• The US economy continues to crank out jobs at a rapid pace
  • Markets were not impressed...
  • ..as they are mainly focused upon SVB’s failure...
  • ...by relying more upon emotives than substance...
  • ...and may be overreacting to wages and labour force expansion
  • Fed watchers monitoring systemic risk as they move onto CPI
 
  • Nonfarm payrolls, m/m 000s // UR (%), SA, December:
  • Actual: 311 / 3.6
  • Scotia: 240 / 3.4
  • Consensus: 225 / 3.4
  • Prior: 504 / 3.4 (revised from 517 / 3.4)

The US economy continues to crank out jobs at a fairly rapid pace. You wouldn’t be able to tell that from looking at markets today. The USD is softer but may now be regaining strength. US Treasuries are rallying with yields down by double digits across the whole curve (18–20bps across 2s through 10s in fact) which is spilling across into other global bond markets through carry. Equity indices are slightly lower in the US.

Markets reacted the way they did for three reasons.

  • Trading in Silicon Valley Bank shares was halted shortly after US payrolls were released and we’ve since learned that the bank has failed. The share price was tumbling this morning as reports surfaced that the FDIC and Federal Reserve were examining the bank’s finances. Bonds, stocks and pricing for future Fed policy rate hikes are reacting more than measures of credit risk.
  • US wage growth ebbed (see below).
  • The US labour force continues to expand which indicates more workers can still be pulled into the job market and keep wage pressures somewhat at bay (see below).

US SYSTEMIC RISK REMAINS LOW

Unhelpful emotives are being flung around like cheap candy this morning. I think that’s getting ahead of things through headlines and reports written for the minute without necessarily thinking things through as we continue to monitor developments.

The spread between the three-month forward rate agreement and the comparable maturity overnight index swap rate has moved up a few basis points today but remains very low (chart 1). To this point there is low probability of material systemic risk in a contained situation although it plays to market sensitivities toward sudden developments.

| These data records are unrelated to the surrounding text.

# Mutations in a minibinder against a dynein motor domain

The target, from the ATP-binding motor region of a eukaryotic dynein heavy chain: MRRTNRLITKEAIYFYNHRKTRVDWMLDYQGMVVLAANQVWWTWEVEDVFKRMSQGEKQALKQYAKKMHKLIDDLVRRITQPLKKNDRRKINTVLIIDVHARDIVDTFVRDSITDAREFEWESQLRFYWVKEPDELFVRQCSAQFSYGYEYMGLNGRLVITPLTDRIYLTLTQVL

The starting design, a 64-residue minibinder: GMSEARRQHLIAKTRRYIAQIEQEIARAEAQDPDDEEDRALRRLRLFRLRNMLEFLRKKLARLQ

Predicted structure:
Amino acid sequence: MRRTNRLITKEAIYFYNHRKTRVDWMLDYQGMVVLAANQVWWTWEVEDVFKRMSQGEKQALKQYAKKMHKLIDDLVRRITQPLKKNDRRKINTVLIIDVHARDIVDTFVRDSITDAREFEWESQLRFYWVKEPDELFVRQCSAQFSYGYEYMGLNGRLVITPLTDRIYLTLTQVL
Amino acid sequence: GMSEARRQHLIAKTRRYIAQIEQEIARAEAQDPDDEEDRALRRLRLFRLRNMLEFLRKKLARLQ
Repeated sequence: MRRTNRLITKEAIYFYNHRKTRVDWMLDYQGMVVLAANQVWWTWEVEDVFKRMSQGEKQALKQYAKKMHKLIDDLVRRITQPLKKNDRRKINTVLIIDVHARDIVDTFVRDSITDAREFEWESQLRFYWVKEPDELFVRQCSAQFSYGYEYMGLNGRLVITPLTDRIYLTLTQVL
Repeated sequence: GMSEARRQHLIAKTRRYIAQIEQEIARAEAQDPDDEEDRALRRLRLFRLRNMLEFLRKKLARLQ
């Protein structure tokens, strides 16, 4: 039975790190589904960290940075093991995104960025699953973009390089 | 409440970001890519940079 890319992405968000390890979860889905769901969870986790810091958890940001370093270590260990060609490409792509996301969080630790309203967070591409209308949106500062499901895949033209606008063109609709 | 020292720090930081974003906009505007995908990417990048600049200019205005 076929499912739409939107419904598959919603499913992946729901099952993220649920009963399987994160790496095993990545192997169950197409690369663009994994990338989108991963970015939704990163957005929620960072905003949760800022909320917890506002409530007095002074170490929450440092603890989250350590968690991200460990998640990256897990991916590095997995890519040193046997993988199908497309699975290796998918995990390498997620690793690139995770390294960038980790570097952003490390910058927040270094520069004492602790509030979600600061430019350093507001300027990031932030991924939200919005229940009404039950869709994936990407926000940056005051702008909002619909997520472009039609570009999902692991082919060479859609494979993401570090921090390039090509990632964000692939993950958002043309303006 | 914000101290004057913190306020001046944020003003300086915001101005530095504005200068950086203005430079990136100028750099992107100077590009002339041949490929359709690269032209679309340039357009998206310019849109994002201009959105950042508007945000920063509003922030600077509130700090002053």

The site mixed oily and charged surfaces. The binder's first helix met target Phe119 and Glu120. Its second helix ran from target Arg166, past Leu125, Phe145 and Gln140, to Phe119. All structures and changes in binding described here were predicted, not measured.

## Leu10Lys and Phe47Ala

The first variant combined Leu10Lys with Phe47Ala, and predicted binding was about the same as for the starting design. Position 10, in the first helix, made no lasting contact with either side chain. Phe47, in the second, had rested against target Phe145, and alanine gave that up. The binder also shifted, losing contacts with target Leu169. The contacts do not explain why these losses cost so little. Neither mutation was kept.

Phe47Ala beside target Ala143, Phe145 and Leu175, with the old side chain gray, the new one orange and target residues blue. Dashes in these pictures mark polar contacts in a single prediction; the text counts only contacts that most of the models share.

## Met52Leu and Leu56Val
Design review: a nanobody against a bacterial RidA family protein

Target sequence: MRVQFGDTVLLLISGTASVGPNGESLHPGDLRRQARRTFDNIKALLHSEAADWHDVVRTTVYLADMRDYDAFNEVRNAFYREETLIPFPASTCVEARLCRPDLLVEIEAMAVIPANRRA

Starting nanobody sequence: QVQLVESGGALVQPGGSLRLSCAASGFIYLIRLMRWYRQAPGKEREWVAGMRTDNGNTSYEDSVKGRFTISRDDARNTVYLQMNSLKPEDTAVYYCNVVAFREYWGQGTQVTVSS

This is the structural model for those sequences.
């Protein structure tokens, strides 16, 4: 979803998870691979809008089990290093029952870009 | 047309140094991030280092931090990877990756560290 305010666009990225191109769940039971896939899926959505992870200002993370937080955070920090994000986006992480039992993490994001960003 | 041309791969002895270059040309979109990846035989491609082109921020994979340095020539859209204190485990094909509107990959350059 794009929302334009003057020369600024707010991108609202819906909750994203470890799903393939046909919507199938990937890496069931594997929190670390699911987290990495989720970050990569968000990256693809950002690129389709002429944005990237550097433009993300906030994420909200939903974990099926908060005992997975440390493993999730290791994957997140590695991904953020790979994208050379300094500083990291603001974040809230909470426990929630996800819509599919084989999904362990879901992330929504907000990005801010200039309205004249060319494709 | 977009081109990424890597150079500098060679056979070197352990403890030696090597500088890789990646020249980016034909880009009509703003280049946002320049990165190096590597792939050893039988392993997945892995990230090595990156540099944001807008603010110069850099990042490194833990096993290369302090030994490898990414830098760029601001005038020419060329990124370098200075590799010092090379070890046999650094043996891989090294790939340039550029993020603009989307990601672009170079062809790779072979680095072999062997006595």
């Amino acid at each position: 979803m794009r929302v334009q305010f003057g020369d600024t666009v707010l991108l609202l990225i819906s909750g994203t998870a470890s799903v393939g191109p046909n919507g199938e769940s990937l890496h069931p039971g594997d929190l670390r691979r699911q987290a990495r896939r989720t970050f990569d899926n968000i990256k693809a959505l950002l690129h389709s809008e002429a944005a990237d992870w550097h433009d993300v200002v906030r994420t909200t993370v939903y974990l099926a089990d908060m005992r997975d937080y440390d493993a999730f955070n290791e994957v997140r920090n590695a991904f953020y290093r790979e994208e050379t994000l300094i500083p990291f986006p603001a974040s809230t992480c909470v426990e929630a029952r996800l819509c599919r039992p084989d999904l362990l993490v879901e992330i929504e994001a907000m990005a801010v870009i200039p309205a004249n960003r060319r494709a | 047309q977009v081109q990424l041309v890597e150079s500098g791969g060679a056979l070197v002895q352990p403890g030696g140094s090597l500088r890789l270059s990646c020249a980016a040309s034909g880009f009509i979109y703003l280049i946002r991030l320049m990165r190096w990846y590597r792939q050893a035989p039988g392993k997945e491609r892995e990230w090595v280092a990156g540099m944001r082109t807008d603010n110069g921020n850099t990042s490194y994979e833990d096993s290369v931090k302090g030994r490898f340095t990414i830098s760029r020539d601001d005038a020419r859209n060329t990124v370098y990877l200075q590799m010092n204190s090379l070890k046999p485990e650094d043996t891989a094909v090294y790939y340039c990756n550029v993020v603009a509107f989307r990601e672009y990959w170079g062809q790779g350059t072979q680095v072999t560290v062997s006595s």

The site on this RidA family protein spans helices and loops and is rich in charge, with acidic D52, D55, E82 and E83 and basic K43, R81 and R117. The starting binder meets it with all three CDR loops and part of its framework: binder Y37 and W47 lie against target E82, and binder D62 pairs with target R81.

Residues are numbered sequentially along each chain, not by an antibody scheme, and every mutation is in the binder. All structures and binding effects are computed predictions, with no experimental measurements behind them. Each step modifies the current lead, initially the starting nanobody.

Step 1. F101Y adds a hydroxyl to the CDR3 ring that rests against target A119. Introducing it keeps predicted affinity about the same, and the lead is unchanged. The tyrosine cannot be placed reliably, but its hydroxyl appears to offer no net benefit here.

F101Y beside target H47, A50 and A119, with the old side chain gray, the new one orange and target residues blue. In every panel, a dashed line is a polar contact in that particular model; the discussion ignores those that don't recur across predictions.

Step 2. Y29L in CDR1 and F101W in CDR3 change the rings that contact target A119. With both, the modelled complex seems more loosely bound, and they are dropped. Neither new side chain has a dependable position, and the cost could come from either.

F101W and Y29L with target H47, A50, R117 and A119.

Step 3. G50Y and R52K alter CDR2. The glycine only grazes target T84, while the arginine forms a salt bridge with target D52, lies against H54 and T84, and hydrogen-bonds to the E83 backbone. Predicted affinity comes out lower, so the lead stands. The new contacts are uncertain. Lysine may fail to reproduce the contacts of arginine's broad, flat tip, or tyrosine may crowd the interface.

Chart 1: Interbank Lending Risk Proxy

Further, reserves in the US banking system remain high at about US$3 trillion (chart 2). This probably still keeps them in the realm of ample reserves where Chair Powell wishes to keep them. I don’t think that the SOMA portfolio’s rollback has been large enough to date to spark material systemic risk to funding markets.

Chart 2: Tumbling Reserves

Still, there will be price discovery around the optimal level of reserves in the system and the funding frailties that are being exposed. If those frailties become larger, then the Fed has tools including greater repo market infrastructure and QT flexibility.

WAGE GROWTH EBBED

US wage growth ebbed to 0.2% m/m SA in February. That’s the slowest pace since February of last year and it was a tick beneath consensus expectations. The 3-month moving average of annualized wage gains is trending lower (chart 3).

Chart 3: US Hourly Earnings

One month shouldn’t cause such whippy reactions but it may have been a part of the market reaction this morning after a string of wage gains in the 0.3–0.5% range.

THE US LABOUR FORCE INCREASED

The US labour force increased by 419k in February. This is derived from the household survey that showed employment growth of just 177k. The net effect was to raise the participation rate (chart 4) and put mild upward pressure on the unemployment rate that climbed two-tenths to 3.6% (chart 5).

Chart 4: Participation Rate; Chart 5: US Unemployment Rate

A big caution is that the 90% confidence interval around changes in US unemployment is +/-300k. There is even more noise within this household survey than in nonfarm payrolls. Markets never fuss over this and simply take the 419k gain in the labour force at face value when it could be a lot less or a lot more. The 90% confidence interval around estimates of the unemployment rate is +/-0.2% and so a 0.2% rise in the unemployment rate falls within the bands of noise. Again, markets don’t consider this.

Nevertheless, this marks yet another in a long line of monthly job gains that consensus has wildly underestimated (chart 6).

Chart 6: Consensus Has a Nonfarm Bias Problem

Chart 7 shows which sectors drove the gain in nonfarm payrolls.

Chart 7: February Changes in US Non-Farm Payroll Employment

Also note that hours worked are tracking a nearly 3% rise in Q1 (chart 8). This is a positive sign for Q1 GDP growth since GDP is hours worked times labour productivity.

Chart 8: Total Hours Worked

Next up for Fed watchers are further market developments and US CPI on Tuesday.